I want a book or film that isn’t predictable. I am so tired of reading a werewolf novel or watching a werewolf show and finding the entire story predictable.  You don’t want to be able to guess the ending to a story before finishing it. That takes all of the enjoyment out of the tale.

And sure, some writers tweak things by taking out the full moon curse or giving their wolves control. But even that has become overdone and boring.

Do I hate werewolves now? No! I will always love werewolves, but I expect better. I want more than the same tired stories retold over and over again.

What about you? Are you bored with werewolf stories? Or am I being too needy? Do you want to see something that’s actually new and innovative? Let me know in a comment below.

– Moonlight

About the Author
Moonlight (aka Amanda) loves to write about, read about and learn about everything pertaining to werewolves and other supernatural beasties. She writes for top genre sites like Vampires.com and Werewolves.com. You will most likely find her huddled over a book of folklore with coffee in hand. You can stalk her via her Twitter.

 

By moonlight

One of the writers for werewolves.com, as well as vampires.com.

40 comments

  1. Gingersnaps is an awesome werewolf movie!

    Also, have you ever read The Wolf’s Hour by Robert McCammon? It is probably one of the more original works, with a werewolf that goes up against Nazi Germany.

    1. Wow! I love the Wolfs Hour! Thanks for reminding me of that great book. I saw audible has a fully cast audio performance I’m going to buy.

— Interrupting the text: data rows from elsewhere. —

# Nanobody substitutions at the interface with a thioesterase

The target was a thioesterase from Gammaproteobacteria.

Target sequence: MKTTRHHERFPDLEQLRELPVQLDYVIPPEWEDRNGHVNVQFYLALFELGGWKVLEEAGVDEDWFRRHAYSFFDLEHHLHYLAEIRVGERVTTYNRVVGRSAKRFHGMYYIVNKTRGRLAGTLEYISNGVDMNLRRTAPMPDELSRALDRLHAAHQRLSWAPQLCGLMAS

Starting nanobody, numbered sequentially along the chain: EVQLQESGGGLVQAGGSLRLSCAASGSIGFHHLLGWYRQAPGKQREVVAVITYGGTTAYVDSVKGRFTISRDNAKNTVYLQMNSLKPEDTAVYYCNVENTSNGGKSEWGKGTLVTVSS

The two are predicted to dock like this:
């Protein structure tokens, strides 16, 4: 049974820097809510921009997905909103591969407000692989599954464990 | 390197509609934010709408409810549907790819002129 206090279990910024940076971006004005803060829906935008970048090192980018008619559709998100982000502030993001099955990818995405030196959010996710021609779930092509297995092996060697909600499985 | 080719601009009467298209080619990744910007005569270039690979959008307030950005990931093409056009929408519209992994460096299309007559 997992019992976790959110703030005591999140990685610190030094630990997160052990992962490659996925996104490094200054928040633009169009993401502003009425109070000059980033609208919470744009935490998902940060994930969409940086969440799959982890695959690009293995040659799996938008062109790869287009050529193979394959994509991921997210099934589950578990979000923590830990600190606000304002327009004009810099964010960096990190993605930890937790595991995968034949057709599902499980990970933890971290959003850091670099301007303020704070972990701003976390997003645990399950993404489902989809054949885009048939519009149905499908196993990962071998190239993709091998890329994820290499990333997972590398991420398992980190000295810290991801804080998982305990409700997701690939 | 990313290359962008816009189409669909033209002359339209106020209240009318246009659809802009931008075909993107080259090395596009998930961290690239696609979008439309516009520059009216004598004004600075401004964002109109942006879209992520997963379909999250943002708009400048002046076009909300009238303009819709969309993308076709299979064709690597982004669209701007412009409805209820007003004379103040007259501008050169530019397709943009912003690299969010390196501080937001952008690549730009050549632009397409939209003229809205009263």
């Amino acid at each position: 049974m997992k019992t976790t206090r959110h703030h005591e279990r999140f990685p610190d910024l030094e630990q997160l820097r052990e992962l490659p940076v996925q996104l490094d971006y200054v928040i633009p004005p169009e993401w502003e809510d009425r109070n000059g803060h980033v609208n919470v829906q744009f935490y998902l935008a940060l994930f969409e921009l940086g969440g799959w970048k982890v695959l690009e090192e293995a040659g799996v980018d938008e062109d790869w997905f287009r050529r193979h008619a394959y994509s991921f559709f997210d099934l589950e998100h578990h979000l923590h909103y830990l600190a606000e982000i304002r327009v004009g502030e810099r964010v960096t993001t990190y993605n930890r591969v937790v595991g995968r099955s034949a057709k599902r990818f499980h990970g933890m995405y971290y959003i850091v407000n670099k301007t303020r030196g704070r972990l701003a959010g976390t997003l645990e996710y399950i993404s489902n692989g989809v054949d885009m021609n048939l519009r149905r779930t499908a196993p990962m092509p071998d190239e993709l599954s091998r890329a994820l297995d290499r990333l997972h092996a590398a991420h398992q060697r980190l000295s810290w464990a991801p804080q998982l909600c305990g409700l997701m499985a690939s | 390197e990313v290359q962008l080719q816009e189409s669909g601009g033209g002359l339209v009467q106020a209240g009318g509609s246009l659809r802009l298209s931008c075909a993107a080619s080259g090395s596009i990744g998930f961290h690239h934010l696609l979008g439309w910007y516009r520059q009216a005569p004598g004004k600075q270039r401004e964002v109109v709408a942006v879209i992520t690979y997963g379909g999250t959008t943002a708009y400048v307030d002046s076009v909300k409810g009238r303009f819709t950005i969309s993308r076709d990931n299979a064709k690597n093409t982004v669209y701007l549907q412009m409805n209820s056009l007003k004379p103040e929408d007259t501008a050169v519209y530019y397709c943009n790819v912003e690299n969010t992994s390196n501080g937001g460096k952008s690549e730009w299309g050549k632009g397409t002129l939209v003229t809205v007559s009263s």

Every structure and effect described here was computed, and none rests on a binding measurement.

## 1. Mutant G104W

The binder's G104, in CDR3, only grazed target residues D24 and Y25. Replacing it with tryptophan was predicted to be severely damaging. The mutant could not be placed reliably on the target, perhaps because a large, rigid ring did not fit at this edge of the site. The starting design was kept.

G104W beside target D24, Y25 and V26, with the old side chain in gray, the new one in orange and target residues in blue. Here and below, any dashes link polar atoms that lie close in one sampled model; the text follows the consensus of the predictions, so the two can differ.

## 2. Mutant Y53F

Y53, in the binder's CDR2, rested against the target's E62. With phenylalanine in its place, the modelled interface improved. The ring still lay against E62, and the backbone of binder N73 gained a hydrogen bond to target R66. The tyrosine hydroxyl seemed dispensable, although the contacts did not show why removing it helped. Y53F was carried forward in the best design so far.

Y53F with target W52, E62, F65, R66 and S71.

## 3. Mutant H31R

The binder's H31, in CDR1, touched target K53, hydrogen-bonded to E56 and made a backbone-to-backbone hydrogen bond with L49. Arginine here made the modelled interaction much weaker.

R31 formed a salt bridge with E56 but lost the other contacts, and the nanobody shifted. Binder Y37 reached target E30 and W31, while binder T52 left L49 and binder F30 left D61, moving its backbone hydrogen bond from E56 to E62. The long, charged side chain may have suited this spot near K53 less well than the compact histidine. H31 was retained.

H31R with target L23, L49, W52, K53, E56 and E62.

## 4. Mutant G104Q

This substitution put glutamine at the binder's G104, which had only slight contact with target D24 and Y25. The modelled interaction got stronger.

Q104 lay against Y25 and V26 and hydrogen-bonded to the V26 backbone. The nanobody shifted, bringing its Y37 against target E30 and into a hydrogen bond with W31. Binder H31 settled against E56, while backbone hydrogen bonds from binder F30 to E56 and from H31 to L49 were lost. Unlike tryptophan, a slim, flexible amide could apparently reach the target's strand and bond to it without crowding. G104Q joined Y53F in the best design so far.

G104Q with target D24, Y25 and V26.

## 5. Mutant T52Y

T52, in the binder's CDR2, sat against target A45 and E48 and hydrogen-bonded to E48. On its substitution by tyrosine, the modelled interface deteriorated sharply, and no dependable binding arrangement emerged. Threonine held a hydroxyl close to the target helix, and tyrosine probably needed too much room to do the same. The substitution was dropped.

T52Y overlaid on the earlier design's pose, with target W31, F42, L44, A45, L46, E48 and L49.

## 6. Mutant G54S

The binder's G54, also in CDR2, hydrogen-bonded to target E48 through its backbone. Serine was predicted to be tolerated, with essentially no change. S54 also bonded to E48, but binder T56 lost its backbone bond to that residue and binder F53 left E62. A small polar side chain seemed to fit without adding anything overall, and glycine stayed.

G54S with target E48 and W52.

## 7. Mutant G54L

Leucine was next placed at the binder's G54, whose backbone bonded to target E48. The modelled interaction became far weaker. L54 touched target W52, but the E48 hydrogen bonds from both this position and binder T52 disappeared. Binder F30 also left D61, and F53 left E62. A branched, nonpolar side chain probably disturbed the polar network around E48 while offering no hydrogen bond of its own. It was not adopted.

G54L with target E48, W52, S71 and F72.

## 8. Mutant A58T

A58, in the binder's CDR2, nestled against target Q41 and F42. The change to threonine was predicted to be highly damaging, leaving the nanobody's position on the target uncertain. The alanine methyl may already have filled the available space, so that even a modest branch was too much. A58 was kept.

  2. I can agree, but usually it’s hard to try and tweak it to where it works out. There are very few ways to try and change up something that must stick to some sort of plot within the confines of the myth. Werewolves will never die to me, and I try to view it in a different way. Instead of looking at the story for what it is, look into the characters. See how much depth the author gives them. Werewolves will never die to me, and never become boring.

  3. I think they need to make Peter David’s “Howling Mad” into a movie. It is a totally different take on werewolves. I agree with ghoulvanlagersmith about “the Wolf’s Hour”, it was an awesome book! I will be a Werewolf fan ’til I die.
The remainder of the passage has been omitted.